=== Begin Enclosure ===

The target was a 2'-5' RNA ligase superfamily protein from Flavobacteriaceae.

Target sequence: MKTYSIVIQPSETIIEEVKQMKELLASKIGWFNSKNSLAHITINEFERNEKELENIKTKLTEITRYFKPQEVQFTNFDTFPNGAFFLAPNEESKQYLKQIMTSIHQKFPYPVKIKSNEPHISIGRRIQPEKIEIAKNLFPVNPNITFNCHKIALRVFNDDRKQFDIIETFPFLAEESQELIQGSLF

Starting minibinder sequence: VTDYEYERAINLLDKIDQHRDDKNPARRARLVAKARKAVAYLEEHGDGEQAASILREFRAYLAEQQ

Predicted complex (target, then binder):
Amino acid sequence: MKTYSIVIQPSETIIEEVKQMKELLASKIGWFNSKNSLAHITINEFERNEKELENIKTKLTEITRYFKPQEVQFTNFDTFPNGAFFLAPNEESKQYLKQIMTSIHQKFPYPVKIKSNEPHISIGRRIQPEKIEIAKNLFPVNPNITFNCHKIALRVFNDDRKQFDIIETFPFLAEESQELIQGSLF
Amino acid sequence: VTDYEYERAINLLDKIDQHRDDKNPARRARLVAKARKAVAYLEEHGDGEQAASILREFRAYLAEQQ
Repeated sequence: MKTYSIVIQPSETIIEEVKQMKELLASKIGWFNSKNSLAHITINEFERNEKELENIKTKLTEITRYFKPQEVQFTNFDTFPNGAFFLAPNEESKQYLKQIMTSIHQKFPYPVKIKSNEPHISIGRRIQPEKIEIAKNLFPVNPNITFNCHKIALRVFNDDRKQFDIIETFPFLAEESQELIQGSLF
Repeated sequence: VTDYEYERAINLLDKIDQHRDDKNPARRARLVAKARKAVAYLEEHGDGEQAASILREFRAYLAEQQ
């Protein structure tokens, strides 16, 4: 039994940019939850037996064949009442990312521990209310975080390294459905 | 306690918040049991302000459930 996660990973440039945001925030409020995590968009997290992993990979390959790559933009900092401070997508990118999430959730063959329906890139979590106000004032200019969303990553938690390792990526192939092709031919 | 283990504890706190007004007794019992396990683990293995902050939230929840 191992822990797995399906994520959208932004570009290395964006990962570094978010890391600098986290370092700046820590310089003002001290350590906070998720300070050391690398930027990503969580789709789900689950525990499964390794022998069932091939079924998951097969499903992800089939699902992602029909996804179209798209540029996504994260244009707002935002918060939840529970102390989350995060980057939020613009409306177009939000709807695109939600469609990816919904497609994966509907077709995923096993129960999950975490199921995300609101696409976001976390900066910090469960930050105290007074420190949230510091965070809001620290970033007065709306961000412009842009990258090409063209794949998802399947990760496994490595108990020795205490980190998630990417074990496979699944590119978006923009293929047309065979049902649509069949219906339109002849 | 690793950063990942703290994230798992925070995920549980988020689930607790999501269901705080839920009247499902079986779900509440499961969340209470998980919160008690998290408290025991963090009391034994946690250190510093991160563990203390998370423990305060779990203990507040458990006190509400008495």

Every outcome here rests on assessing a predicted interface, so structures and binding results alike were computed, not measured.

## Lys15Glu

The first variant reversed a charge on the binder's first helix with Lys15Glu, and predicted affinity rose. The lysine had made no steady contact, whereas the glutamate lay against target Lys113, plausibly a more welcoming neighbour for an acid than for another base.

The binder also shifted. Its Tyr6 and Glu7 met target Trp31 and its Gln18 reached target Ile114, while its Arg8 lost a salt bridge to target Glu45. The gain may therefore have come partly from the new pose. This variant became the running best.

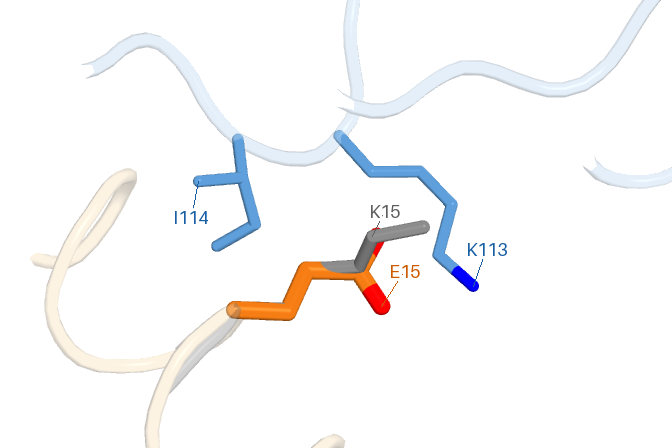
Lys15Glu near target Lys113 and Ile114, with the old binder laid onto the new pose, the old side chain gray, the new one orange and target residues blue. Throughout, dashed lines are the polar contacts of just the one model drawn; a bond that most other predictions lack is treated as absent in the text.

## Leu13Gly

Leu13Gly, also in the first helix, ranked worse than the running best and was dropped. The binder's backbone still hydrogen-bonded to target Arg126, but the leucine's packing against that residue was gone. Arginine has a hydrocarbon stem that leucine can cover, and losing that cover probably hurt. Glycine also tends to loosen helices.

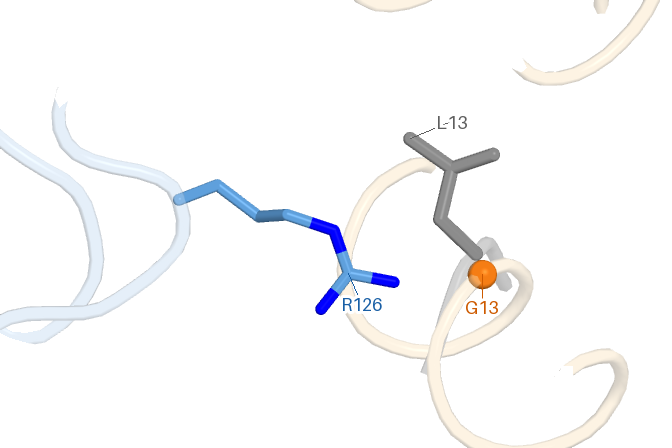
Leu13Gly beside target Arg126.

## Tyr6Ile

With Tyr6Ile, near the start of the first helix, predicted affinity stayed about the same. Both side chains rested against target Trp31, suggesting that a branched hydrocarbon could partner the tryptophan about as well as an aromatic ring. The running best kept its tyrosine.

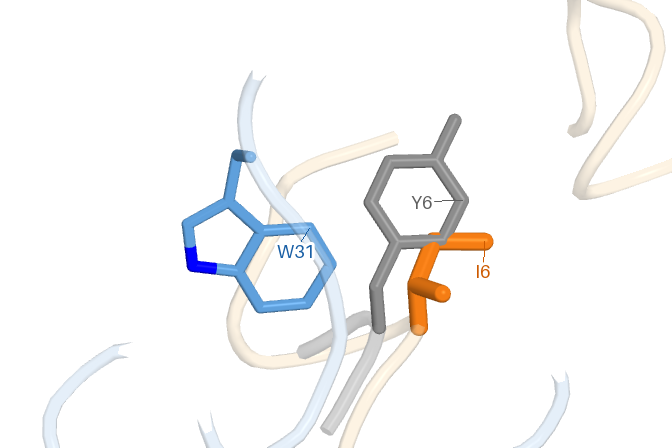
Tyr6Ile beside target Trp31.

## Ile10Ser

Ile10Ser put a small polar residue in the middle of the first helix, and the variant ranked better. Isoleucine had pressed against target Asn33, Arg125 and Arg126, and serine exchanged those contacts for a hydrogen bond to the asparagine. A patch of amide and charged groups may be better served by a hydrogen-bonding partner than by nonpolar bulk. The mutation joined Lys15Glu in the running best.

=== End Enclosure ===

== What you are asked to do ==
Please show every line of the records that holds the word "near".

== Output for this task ==
Lys15Glu near target Lys113 and Ile114, with the old binder laid onto the new pose, the old side chain gray, the new one orange and target residues blue. Throughout, dashed lines are the polar contacts of just the one model drawn; a bond that most other predictions lack is treated as absent in the text.
With Tyr6Ile, near the start of the first helix, predicted affinity stayed about the same. Both side chains rested against target Trp31, suggesting that a branched hydrocarbon could partner the tryptophan about as well as an aromatic ring. The running best kept its tyrosine.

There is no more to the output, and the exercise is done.